Hay una pregunta que me enfrenta constantemente y que aún no logro contestar.
Por años la vida estática se mantuvo como un letargo emocional, en el que los sentimientos pasaban de largo por mi ventana, y poco a poco fueron desvaneciéndose en mi corazón.
Las obligaciones del deber ser fueron siempre un compromiso inherente, mientras las ilusiones del querer soñar no estaban admitidas dentro de los roles asumidos.
La vaguedad llenó casi todos los vacíos pero sólo uno pequeño mantuvo latente la semilla de la resiliencia, que finalmente un día comenzó a florecer a fuerza de drásticos cambios que rompieron de una vez con aquel estado de inercia.
El despertar fue doloroso y las pérdidas fueron cuantiosas, no obstante las oportunidades conquistadas empezaron a contestar la pregunta aún cuando se hayan convertido en una búsqueda más , la respuesta comenzó a darle una nueva perspectiva a mis razones.
La respuesta hablaba de una nueva visión y dimensión de las cosas y las situaciones, hablaba de intensidad y propósito.
La intensidad me devolvió las facultades perdidas en aquel trance letárgico, primero ante las sensaciones, recuperando la valiosa capacidad de asombro ante cada majestuoso instante de la naturaleza, reconociendo los vibrantes aromas que nos conectan con instantes que alimentan la riqueza de cada día, apreciando las capacidades de mis sentidos y de allí logré ponerme en contacto con mis propios sentimientos lo cuales sse convirtieron en palabras portadoras, a través de las yemas de mis dedos, de mensajes codificados en un teclado, que luego serían plamados en páginas o lanzados a través de un vórtice cibernauta cuyos límites son escasos.
La intensidad entonces encontró parte del propósito, que es parte de la respuesta.


Esa capacidad de sentir con intensidad y esa respuesta de encontrar una verdadera intención, se traduce en mi código como pasión por la vida, con la implícita aceptación de su dualidad, con el precio que cada antagonismo exige lo cual le convierte en un sentido auténtico.

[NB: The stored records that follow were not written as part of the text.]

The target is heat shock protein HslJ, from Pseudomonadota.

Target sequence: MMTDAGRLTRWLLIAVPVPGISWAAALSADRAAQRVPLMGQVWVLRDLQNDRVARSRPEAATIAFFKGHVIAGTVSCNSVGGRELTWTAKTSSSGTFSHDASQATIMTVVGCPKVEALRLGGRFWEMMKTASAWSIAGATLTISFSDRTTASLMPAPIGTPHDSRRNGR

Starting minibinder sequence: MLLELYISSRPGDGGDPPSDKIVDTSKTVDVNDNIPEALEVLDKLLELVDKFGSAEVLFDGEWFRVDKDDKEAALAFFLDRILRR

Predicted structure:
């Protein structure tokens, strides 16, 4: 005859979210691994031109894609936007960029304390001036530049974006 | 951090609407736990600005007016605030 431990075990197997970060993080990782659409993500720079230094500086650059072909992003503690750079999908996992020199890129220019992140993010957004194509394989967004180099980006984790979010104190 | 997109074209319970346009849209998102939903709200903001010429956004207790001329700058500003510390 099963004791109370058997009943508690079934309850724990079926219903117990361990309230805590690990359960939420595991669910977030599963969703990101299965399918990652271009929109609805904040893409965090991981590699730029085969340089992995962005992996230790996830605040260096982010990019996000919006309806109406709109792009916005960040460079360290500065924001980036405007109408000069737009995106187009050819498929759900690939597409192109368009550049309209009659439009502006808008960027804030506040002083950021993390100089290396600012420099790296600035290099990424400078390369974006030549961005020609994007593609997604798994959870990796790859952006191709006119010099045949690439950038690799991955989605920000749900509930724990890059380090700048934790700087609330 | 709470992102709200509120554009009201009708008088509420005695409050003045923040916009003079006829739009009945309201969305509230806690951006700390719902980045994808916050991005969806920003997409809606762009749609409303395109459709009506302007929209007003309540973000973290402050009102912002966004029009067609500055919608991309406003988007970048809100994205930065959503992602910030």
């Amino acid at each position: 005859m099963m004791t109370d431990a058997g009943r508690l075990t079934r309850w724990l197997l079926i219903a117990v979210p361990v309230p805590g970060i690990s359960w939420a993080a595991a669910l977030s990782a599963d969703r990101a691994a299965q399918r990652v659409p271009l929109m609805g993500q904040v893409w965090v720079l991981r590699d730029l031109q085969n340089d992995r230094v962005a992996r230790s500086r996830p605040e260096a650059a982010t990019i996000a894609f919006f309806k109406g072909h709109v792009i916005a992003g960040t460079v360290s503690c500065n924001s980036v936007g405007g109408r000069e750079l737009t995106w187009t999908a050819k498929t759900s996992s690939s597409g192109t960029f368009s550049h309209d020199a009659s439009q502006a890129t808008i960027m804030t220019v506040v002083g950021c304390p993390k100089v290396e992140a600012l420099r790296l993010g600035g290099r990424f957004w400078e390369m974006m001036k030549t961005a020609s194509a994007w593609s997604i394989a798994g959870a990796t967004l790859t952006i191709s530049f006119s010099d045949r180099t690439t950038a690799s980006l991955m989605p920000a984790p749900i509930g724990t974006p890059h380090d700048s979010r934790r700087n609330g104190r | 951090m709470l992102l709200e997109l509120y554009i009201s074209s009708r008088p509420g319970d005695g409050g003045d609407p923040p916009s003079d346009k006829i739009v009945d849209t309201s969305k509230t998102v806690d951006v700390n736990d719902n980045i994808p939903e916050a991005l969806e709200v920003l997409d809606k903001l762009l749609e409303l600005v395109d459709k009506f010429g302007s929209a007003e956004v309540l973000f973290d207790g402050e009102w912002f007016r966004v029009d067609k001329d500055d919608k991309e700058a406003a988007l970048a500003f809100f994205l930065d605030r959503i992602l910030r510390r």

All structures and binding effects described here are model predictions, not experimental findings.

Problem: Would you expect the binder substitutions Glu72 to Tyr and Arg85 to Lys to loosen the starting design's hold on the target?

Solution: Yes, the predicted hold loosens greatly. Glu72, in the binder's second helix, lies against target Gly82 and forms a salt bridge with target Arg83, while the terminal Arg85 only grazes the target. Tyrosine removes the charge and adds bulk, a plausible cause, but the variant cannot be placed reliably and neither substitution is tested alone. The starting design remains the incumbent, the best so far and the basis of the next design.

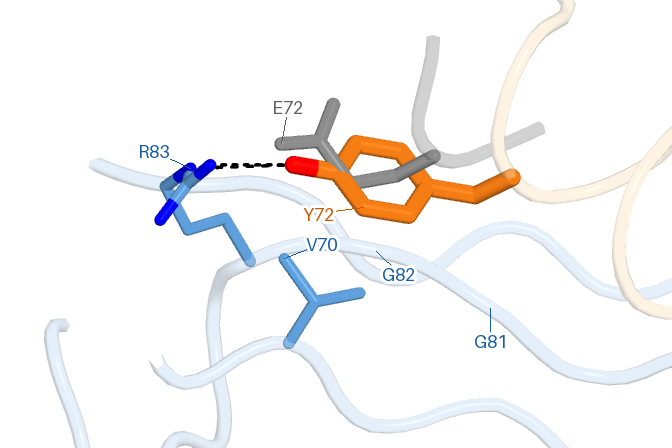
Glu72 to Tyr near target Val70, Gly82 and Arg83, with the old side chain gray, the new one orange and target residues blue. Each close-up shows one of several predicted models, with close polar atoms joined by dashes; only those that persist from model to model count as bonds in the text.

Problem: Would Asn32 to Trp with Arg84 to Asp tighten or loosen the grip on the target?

Descubrir la primera parte de la respuesta parece ser el principio apenas de una nueva aventura, conformarse de ahora en adelante con menos ya no es válido, un nuevo sentido ha depositado el sabor del cardamomo en mi café.

L'immensitá - F.Renga

1 comentario:

Exenio dijo...

Llega el momento de dejar los "por qués" en pequeñas cajas apiladas (y en su caso clasificadas), para iniciar con los "cómos"; esos planteamientos, desde luego, llevan a formar un sendero en el que quisieramos transitar... una vez andado ese camino, no hay duda, nos encontramos con norte... a caminar se ha dicho.